American country band

The Johnson Brothers were an Old-time Country duo best known for recording at the Bristol Sessions in 1927.

Hailing from Happy Valley, Tennessee, the Johnsons were Paul Johnson, who sang and played guitar while Charles backed him on steel guitar. They were veterans of the local vaudeville and medicine show who had already done a recording session in New York who were already known to Ralph Peer when he set up an office in Bristol, Tennessee to record local artists.

Their songs are slow mournful ballads based on traditional sentimental Victorian themes like "A Passing Policeman" (based on an 1894 song "The Little Lost Child") and "The Jealous Sweetheart". On the latter song they are accompanied by an unknown musician playing the bones, a simple percussion instrument used since ancient times, particularly with black musicians.

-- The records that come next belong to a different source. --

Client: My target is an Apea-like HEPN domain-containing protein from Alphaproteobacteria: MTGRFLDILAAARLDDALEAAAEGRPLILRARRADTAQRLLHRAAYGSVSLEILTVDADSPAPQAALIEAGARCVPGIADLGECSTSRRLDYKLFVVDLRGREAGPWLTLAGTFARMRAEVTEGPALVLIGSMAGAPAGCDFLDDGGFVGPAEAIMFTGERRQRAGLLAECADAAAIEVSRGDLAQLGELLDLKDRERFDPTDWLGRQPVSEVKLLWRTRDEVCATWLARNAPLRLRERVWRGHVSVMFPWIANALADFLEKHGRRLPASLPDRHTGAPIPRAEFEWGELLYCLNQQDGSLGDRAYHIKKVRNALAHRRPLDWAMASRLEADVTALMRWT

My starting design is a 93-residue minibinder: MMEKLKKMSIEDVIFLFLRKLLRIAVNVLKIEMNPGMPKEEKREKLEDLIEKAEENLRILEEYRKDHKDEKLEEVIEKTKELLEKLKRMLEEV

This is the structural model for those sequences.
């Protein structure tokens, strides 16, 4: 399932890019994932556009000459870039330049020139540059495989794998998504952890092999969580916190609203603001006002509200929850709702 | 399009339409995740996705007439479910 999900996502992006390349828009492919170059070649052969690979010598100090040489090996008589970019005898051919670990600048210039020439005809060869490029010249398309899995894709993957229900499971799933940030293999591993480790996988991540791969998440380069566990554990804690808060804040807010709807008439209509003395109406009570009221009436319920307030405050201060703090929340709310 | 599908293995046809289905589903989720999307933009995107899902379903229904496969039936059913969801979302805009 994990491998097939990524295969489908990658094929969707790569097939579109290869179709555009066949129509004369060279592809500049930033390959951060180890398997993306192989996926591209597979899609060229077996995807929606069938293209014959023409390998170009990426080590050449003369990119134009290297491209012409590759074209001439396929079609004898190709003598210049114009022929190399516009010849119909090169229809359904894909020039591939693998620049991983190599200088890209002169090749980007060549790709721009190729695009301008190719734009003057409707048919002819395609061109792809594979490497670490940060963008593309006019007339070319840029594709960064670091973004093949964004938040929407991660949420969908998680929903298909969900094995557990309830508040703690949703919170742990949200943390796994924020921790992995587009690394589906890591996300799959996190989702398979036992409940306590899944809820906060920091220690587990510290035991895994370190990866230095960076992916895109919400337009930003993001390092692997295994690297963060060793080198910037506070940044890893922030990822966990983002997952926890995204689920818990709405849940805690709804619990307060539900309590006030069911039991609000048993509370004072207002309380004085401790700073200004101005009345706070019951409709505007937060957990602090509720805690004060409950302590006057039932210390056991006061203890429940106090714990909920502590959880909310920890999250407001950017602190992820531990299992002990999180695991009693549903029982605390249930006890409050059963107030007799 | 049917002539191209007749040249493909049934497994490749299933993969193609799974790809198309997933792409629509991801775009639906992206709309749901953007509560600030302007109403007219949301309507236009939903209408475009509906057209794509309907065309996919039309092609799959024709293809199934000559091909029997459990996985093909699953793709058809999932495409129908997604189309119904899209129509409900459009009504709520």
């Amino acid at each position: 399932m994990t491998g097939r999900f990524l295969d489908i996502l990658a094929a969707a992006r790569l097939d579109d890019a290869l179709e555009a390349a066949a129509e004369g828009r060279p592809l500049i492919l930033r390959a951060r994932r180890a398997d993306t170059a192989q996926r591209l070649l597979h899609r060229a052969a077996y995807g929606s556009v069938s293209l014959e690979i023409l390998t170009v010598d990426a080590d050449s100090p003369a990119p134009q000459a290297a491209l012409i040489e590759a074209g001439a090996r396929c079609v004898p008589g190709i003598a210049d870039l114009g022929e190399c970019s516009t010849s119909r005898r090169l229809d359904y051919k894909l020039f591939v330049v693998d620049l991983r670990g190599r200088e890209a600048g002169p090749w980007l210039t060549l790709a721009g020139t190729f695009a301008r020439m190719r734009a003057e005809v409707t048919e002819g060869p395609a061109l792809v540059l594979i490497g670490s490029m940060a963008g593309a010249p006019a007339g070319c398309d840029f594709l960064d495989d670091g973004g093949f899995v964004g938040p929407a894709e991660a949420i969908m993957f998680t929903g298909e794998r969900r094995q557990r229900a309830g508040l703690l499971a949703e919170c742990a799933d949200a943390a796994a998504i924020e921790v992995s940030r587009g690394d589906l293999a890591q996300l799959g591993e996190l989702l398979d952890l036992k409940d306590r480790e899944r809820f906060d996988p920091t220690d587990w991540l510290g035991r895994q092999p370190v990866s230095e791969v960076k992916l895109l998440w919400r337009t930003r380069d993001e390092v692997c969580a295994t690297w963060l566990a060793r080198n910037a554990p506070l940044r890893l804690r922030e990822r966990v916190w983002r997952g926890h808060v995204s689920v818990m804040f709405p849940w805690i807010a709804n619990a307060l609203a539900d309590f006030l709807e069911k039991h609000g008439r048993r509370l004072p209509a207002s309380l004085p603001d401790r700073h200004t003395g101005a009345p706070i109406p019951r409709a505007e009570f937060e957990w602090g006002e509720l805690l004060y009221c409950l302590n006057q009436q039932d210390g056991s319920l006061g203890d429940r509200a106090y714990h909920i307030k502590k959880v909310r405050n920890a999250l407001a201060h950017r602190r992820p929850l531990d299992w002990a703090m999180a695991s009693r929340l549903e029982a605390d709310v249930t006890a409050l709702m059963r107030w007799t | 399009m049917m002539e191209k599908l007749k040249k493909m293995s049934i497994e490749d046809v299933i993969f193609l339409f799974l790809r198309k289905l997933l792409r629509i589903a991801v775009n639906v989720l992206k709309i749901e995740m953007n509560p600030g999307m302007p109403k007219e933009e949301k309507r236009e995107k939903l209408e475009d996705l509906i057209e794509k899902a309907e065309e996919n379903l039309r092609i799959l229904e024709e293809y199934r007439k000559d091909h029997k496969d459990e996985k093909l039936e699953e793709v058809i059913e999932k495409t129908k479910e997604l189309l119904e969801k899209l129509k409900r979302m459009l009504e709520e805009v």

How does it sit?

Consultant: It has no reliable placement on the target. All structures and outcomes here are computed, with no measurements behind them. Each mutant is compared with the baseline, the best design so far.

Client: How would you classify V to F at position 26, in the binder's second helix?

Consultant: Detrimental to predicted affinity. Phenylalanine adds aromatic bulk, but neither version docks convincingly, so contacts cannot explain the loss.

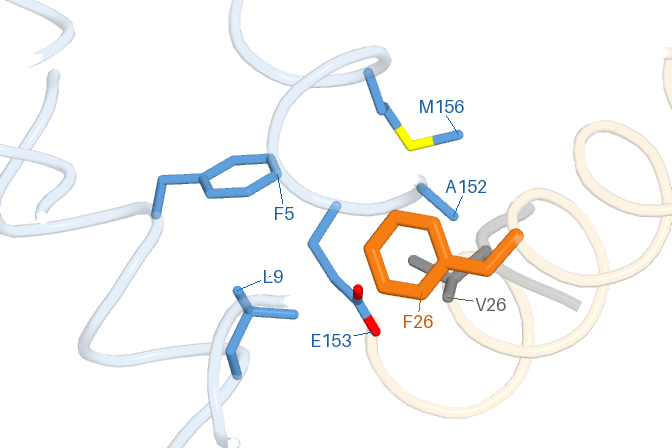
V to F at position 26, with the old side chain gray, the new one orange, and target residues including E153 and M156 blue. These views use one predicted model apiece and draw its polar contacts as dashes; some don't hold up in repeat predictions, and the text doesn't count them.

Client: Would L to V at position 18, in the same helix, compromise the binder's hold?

It is assumed that this was El Watson, a harmonica player who Charles Johnson would in turn back on his own single recorded at the sessions, a harmonica showcase called "Potlicker Blues" which was recorded the same day.

Stylistically in their use of duo guitar and steel guitar the Johnson Brothers closely resemble their more successful contemporaries Darby and Tarlton and Wilmer Watts.

The singles were not notably successful ("A Passing Policeman" was not even released at the time) and the Johnsons would drop out of sight with their ultimate fates unknown. El Watson is even more obscure. Although he is assumed to have been black, it is not even known for sure if he was. After Bristol, Watson disappeared from the historical records entirely.